> Dataset entries
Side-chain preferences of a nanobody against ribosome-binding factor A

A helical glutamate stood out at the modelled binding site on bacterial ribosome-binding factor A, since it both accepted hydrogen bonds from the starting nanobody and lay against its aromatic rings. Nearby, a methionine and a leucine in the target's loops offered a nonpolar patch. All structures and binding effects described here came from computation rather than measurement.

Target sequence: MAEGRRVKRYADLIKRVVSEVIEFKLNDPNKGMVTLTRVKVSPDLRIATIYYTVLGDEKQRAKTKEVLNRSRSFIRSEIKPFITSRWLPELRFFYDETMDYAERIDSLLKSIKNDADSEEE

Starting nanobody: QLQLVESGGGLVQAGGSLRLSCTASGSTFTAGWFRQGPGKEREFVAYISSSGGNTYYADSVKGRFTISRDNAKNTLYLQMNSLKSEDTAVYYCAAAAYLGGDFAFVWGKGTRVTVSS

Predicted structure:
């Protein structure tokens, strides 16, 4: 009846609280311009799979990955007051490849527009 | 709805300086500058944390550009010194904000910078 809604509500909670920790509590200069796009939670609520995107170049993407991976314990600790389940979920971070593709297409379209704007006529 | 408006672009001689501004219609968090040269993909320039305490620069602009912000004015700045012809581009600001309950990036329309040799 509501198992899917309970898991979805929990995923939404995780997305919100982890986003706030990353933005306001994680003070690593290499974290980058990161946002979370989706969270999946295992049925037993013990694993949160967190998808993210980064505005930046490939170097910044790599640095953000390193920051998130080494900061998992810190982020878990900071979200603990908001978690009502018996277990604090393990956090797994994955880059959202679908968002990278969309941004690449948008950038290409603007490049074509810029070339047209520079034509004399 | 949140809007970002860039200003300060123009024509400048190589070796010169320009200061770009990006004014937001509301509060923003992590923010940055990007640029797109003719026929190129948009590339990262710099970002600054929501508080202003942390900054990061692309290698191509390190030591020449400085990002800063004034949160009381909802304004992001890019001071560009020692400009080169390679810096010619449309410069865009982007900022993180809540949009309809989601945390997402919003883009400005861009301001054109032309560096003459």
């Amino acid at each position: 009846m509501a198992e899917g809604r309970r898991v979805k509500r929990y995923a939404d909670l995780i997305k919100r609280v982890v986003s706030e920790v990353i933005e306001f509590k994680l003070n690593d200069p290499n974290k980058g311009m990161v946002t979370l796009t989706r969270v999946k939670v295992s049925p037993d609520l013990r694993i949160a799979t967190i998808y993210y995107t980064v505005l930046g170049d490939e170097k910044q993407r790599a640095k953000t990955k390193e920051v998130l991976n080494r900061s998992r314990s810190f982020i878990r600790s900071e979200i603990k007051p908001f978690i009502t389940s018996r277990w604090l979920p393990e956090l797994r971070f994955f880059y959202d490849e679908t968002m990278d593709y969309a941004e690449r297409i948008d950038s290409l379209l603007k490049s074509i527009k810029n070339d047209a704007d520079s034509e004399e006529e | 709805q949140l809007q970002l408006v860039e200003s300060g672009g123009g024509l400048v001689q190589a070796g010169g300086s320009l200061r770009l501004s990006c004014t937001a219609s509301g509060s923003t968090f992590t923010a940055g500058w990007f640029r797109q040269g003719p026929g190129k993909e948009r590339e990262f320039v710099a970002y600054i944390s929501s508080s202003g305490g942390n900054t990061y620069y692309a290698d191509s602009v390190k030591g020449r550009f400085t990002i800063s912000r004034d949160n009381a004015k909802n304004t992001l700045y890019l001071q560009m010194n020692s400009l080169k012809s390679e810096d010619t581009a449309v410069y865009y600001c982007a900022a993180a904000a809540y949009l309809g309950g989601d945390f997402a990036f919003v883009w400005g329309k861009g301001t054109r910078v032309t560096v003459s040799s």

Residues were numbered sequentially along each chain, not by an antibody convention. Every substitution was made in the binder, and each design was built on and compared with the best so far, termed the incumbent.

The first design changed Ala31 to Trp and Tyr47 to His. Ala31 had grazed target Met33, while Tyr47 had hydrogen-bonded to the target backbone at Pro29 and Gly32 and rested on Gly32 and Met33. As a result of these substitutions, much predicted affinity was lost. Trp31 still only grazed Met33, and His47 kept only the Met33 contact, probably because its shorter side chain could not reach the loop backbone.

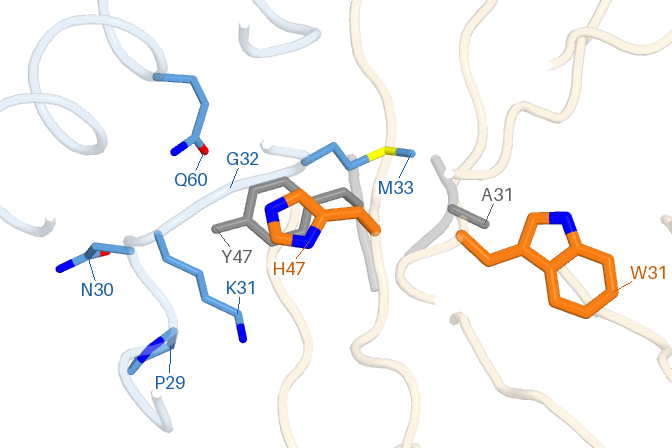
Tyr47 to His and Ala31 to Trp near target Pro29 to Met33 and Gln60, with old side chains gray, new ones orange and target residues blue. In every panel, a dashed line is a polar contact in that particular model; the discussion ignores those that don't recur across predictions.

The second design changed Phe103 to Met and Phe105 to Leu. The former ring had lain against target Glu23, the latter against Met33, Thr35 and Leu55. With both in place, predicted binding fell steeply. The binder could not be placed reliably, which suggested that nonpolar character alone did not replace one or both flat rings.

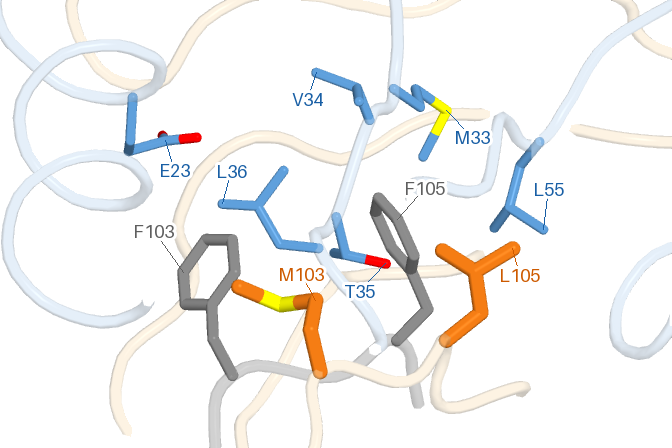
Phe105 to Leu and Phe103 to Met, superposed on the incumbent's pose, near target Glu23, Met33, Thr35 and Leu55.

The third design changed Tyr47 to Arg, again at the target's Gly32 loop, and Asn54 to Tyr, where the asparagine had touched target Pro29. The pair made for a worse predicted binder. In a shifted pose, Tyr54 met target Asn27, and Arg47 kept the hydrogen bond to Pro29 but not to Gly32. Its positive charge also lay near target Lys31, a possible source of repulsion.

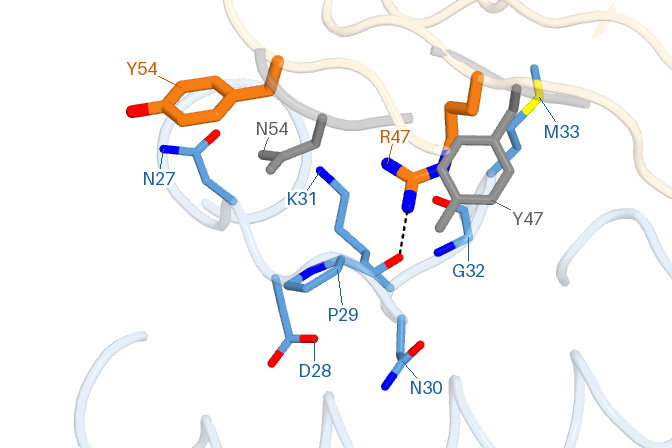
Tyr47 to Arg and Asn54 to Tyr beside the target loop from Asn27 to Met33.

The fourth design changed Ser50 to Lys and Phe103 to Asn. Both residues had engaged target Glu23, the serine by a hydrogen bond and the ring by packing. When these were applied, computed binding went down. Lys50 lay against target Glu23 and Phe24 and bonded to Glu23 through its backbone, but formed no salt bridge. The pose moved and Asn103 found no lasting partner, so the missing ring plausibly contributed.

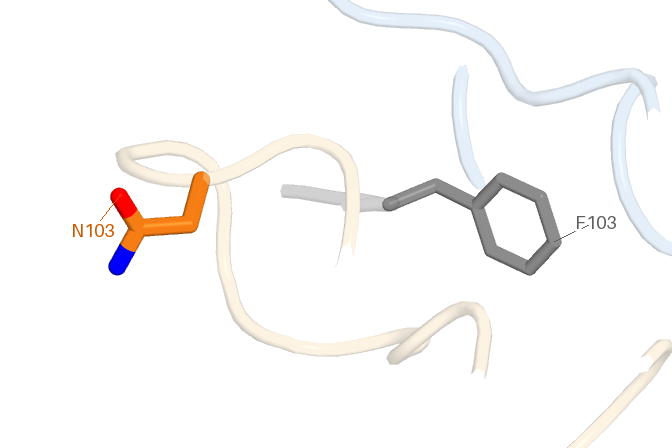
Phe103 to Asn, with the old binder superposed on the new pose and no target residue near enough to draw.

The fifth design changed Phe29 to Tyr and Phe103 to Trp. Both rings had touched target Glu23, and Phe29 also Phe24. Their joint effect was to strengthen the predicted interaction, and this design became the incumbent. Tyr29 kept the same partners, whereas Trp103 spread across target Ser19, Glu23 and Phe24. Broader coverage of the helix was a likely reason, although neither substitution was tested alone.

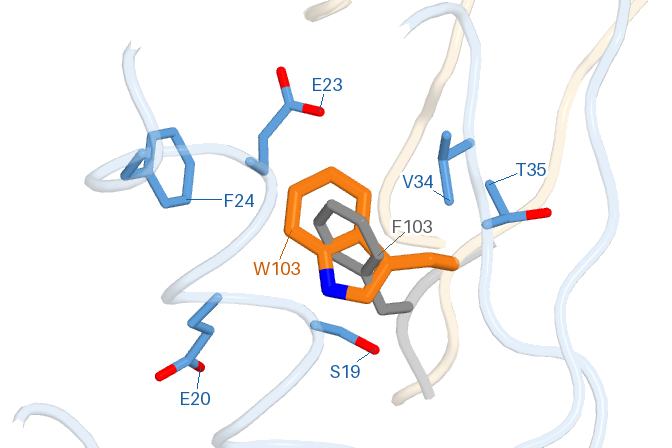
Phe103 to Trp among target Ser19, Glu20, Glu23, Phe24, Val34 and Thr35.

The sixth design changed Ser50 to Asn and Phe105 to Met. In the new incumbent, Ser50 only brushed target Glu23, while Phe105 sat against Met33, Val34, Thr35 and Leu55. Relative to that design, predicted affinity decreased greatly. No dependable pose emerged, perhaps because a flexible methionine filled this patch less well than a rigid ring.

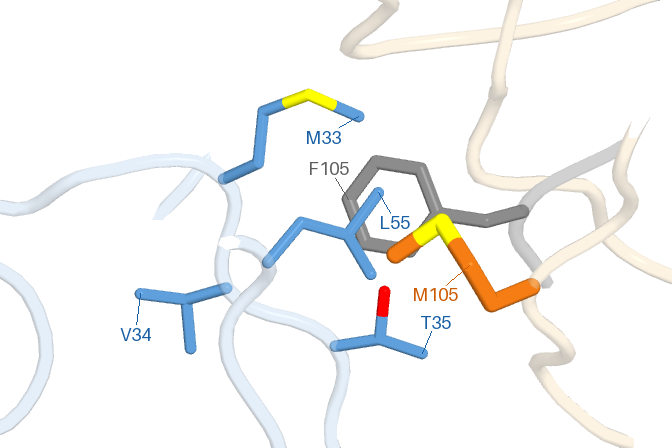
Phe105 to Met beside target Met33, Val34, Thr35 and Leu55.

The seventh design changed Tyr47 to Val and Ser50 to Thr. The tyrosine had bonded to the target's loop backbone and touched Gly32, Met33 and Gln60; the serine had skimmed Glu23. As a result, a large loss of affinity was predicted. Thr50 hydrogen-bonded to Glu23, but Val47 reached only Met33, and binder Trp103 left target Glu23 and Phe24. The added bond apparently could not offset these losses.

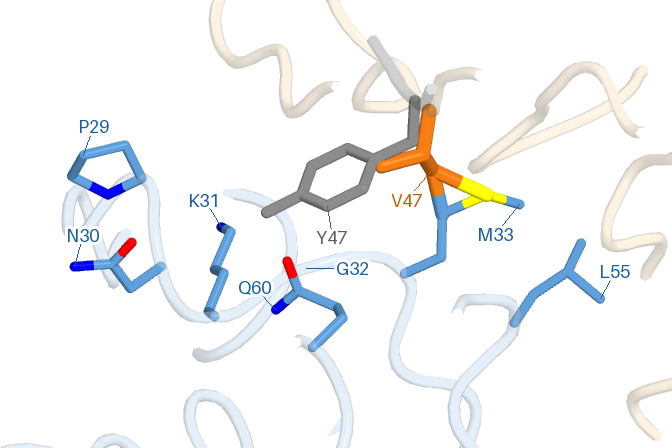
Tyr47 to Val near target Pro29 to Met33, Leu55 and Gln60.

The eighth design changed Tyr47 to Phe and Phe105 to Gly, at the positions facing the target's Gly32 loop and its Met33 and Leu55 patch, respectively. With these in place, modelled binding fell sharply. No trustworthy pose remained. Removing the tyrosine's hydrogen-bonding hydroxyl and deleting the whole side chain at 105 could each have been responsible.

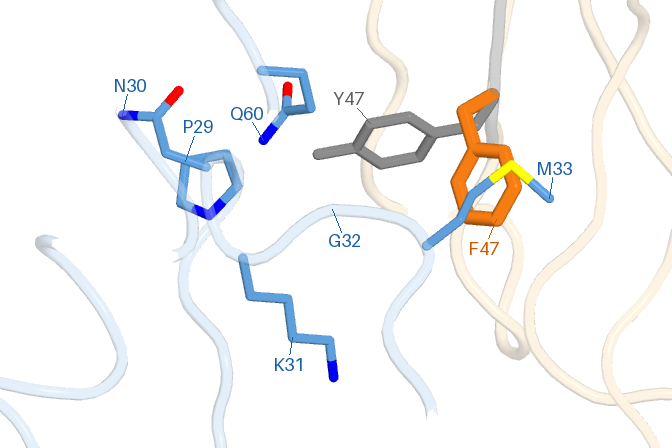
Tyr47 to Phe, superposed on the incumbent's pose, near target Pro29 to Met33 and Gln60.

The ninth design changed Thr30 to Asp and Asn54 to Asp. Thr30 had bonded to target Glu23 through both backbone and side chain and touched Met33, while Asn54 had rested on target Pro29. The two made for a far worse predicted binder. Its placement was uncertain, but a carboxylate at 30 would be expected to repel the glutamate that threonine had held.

> WHAT TO WORK ON
Among the lines of the data above, count those holding "superposed" and state only the number.

> ANSWER TO THIS EXERCISE
3